**Saved data entries**
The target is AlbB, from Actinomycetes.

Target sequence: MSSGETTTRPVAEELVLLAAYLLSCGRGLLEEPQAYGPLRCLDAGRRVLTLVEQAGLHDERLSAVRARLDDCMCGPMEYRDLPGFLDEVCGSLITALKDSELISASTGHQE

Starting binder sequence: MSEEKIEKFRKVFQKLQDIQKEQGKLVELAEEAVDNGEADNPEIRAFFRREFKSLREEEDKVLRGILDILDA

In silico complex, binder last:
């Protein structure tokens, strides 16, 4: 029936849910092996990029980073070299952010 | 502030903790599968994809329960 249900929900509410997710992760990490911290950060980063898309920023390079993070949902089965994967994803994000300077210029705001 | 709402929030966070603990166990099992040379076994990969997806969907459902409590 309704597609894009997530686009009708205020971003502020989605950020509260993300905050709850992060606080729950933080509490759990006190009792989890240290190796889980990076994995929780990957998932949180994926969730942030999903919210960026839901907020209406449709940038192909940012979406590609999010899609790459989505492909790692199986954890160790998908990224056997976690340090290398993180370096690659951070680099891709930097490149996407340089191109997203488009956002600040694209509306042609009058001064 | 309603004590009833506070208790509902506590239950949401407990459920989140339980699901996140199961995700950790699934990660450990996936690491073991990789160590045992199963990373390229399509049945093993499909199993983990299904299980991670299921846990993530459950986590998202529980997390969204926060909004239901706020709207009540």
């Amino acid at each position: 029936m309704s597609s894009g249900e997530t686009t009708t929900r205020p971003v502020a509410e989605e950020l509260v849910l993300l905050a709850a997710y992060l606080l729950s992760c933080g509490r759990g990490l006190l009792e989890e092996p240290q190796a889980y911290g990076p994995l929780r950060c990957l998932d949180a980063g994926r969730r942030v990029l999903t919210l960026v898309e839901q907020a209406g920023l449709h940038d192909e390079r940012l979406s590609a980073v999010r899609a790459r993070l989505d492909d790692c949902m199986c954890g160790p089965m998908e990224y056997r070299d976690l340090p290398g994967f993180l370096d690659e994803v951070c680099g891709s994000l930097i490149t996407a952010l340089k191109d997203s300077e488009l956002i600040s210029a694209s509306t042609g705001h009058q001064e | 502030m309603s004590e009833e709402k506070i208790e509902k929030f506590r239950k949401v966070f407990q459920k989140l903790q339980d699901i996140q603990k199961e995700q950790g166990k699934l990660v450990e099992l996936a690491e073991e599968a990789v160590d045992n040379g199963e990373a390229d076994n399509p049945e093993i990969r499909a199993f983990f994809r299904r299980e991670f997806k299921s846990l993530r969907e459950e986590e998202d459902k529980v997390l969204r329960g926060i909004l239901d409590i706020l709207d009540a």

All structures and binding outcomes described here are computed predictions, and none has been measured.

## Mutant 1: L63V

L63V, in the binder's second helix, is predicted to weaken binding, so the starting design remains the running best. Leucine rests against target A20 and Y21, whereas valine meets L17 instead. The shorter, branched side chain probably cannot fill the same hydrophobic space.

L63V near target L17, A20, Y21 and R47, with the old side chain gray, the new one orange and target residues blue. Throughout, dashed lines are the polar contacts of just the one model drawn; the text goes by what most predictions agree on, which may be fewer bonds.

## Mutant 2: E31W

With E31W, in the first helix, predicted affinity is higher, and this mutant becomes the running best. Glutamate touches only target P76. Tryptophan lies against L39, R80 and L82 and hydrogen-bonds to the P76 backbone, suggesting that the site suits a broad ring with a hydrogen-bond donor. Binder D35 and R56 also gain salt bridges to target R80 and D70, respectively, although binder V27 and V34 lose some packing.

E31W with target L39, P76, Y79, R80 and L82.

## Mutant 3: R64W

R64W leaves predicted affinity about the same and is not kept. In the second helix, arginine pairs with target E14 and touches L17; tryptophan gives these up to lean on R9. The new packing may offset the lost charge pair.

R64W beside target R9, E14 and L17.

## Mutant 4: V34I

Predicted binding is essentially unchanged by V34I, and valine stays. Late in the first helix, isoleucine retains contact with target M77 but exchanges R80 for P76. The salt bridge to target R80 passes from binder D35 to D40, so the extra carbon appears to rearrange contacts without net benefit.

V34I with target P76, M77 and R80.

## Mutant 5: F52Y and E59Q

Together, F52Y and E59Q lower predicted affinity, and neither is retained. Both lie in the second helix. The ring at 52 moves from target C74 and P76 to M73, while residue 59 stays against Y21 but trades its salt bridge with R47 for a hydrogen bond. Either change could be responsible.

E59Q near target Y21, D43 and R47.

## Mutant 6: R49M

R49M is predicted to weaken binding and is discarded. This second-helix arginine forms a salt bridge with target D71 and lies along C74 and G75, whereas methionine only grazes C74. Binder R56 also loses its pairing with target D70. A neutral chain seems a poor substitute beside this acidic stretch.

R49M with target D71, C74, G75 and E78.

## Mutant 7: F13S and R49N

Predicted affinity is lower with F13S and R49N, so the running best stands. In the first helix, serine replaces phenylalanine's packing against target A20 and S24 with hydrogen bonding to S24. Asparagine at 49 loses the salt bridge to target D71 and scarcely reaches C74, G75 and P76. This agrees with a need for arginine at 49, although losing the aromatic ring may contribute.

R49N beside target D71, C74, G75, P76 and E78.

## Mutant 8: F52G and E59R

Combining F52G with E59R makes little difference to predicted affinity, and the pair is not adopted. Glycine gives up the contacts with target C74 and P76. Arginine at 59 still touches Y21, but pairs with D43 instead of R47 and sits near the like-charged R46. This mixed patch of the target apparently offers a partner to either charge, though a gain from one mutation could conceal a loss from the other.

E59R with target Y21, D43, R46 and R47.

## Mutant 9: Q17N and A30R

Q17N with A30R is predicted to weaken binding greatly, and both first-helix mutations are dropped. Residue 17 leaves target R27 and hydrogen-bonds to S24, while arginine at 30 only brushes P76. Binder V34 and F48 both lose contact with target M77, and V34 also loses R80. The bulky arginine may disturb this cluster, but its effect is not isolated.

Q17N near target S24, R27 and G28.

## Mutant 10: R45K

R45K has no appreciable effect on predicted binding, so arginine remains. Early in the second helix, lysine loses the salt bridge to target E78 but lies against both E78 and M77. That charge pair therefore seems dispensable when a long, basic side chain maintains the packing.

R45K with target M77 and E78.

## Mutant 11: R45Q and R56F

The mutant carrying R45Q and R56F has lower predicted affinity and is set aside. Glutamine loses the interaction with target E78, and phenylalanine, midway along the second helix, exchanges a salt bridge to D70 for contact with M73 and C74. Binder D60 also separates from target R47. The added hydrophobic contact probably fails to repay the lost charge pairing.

**HOW TO COMPLETE THIS TASK**
Word for word, restate the data above from its first line down to and including the line with "In silico complex, binder".

**ANSWER SPACE**
The target is AlbB, from Actinomycetes.

Target sequence: MSSGETTTRPVAEELVLLAAYLLSCGRGLLEEPQAYGPLRCLDAGRRVLTLVEQAGLHDERLSAVRARLDDCMCGPMEYRDLPGFLDEVCGSLITALKDSELISASTGHQE

Starting binder sequence: MSEEKIEKFRKVFQKLQDIQKEQGKLVELAEEAVDNGEADNPEIRAFFRREFKSLREEEDKVLRGILDILDA

In silico complex, binder last:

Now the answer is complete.